Hospitals should NOT be receiving payments up to the PIP limits unless emergency service providers did not submit their bills in within the 30 day window. Providers of emergency services and care have priority to $5,000 of the $10,000 in PIP benefits only if their bill is received within 30 days of the date the carrier learns of the accident.
If fraud is suspected, the carrier must notify the provider in writing within 30 days of the receipt of the claim that it is being investigated for suspected fraud. If notification is made, it extends the time to conduct the fraud investigation. The claim must be denied or paid with interest within 90 days of submission. The suspected fraud must be reported to the Department of Insurance Fraud.
Due to poor drafting, there is a glitch in the PIP statute that will exist from July 1, 2012 to January 1, 2013. Section 400.9905(4) requires all entities seeking PIP reimbursement to be registered as a Health Care Clinic with AHCA effective July 1, 2012. The portion of the statute that exempts practices wholly owned by MD/DO/Dentist/Chiropractor, hospitals, ambulatory surgical centers or medical schools does not go into effect until January 1, 2013.
As of July 1, 2012, the only facilities legally able to be reimbursed under PIP are those clinics which are registered as Health Care Clinics under AHCA and have been in existence for more than 3 years. Upon learning of this, AHCA General Counsel issued a memorandum indicating that the Agency believes both statutory sections become effective on January 1, 2013, thereby eliminating the glitch.
Examinations Under Oath (EUO) are now a condition precedent to receiving PIP benefits. This is in direct response to the 4 th DCA opinion in Maximus/Custer which (rightly) explained that attendance at an Examination Under Oath (EUO) is a condition subsequent, not a condition precedent to receiving benefits.
The legislative change, which is completely at odds with the legal definition of a condition precedent, shifts the burden of proof from the Defendant to the Plaintiff and drastically lowers the threshold to be met for a carrier to deny a claim. If your patient does not attend an EUO, the carrier has a strong argument that you do not have to be paid and cannot file suit until the patient complies.

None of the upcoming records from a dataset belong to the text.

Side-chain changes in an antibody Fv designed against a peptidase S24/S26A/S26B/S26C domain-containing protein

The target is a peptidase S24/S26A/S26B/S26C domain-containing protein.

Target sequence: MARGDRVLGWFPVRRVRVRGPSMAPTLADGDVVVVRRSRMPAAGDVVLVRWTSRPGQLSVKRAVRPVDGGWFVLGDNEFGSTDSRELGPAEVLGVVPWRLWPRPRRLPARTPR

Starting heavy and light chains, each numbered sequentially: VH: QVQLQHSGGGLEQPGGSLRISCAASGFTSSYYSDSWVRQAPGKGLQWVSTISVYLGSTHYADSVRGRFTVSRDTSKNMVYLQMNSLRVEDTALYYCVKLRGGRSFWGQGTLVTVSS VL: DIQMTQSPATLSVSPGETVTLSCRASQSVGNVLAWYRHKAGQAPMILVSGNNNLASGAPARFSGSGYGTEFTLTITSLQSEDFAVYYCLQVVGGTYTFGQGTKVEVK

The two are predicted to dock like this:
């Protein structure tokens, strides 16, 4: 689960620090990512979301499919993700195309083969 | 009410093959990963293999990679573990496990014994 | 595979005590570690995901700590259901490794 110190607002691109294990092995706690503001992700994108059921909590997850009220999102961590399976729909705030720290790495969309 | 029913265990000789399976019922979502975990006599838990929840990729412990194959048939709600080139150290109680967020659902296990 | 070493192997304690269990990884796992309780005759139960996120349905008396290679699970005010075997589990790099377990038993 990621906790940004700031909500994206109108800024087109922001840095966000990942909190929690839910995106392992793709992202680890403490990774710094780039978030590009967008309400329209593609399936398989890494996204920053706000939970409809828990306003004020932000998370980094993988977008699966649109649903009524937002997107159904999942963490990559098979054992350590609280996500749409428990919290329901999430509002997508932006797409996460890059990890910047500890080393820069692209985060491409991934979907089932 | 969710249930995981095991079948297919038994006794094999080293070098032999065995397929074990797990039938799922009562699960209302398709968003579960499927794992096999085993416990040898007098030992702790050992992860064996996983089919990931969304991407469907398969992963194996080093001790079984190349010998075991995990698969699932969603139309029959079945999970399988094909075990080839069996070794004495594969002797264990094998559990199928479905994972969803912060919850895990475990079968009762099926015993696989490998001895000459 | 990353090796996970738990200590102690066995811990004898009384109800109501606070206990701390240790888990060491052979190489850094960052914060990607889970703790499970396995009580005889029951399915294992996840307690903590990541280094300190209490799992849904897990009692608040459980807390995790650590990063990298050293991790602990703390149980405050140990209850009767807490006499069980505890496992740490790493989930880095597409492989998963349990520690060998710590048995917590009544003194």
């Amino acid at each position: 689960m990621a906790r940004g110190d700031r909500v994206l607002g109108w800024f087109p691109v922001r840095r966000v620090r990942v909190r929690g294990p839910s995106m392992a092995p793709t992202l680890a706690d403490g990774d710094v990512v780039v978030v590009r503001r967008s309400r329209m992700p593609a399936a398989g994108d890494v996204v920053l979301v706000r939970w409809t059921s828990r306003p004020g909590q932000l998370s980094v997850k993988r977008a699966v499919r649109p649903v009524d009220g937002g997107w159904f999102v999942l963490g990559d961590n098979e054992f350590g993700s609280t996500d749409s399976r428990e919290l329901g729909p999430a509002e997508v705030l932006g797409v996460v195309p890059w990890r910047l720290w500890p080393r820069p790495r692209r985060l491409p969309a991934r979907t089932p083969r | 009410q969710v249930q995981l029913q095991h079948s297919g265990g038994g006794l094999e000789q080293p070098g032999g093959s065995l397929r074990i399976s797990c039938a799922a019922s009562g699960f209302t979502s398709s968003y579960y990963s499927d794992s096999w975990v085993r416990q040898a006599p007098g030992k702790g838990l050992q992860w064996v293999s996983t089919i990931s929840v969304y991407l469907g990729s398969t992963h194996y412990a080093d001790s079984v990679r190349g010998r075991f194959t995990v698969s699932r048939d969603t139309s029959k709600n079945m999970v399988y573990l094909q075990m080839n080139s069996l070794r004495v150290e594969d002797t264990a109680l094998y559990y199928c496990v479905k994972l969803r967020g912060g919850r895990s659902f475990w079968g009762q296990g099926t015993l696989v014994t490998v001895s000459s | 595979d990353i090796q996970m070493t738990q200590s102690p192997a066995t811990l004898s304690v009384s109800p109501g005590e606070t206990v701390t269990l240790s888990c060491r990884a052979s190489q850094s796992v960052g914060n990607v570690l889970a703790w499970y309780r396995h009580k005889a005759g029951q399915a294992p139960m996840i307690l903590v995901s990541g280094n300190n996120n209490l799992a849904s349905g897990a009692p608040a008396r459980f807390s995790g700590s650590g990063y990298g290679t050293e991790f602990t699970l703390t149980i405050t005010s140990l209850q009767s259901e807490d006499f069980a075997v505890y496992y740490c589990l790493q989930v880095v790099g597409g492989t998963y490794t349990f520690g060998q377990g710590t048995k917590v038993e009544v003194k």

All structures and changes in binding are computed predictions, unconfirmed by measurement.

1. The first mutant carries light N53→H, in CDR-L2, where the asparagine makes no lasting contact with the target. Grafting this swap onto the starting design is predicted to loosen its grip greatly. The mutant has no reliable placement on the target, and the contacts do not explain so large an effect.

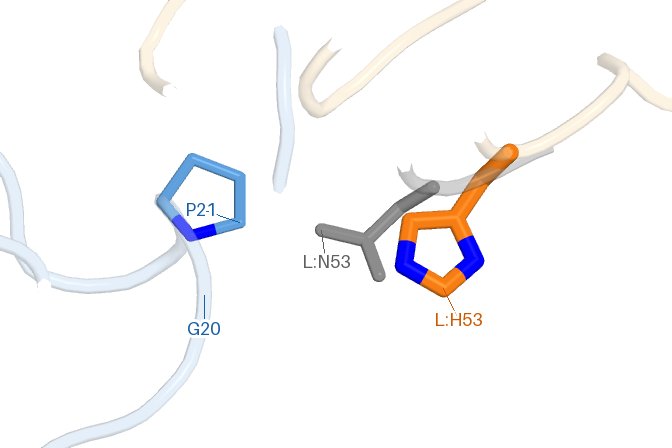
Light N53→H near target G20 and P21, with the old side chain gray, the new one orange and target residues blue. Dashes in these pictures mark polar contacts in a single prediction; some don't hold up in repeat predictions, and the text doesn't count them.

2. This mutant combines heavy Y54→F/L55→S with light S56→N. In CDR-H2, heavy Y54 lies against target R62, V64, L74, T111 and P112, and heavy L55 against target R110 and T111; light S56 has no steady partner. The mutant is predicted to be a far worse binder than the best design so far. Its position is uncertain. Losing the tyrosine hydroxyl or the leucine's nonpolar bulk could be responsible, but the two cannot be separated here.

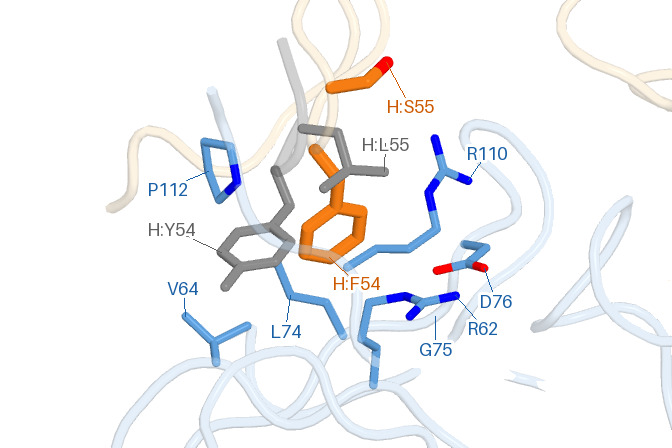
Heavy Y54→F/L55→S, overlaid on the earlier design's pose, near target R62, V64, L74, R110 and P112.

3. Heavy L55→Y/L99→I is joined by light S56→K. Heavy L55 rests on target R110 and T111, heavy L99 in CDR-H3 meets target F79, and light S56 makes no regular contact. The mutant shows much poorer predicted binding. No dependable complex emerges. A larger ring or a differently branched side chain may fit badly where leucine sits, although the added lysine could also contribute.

Only an insured or an omnibus insured (passengers or other people who may be covered under the policy, but are not named on the policy) must attend the EUO. A health care provider is not required to attend an EUO. The questions in an EUO are limited to relevant information including accident details, coverage eligibility, or claimant information, or information that could be reasonably expected to lead to relevant information.
The carrier used to be required to prove that an insured unreasonably refused to attend an IME, showing both that there was a refusal and that it was unreasonable. The language change now makes a refusal to submit or a failure to appear at two independent medical examinations a rebuttable presumption that the refusal/failure was unreasonable. This alters the burden and the standard to favor carriers.
It is now considered unfair and deceptive trade practice if, as a general business practice, carriers conduct business as follows: The carrier fails to pay PIP claims The carrier fails to pay them until a PIP demand has been received. To counter this practice, provider will need to keep track of claims that are not paid at all and those that are paid, but not until a demand is sent.
Claims are not reimbursable if they are generated as a result of unlawful activities outlined in chapter 817.505 of Florida Statutes. Providers engaging in referring patients for payment, receiving payment for a referral of patients, engaging in patient brokering or receiving kickbacks are committing fraud. These claims are not compensable.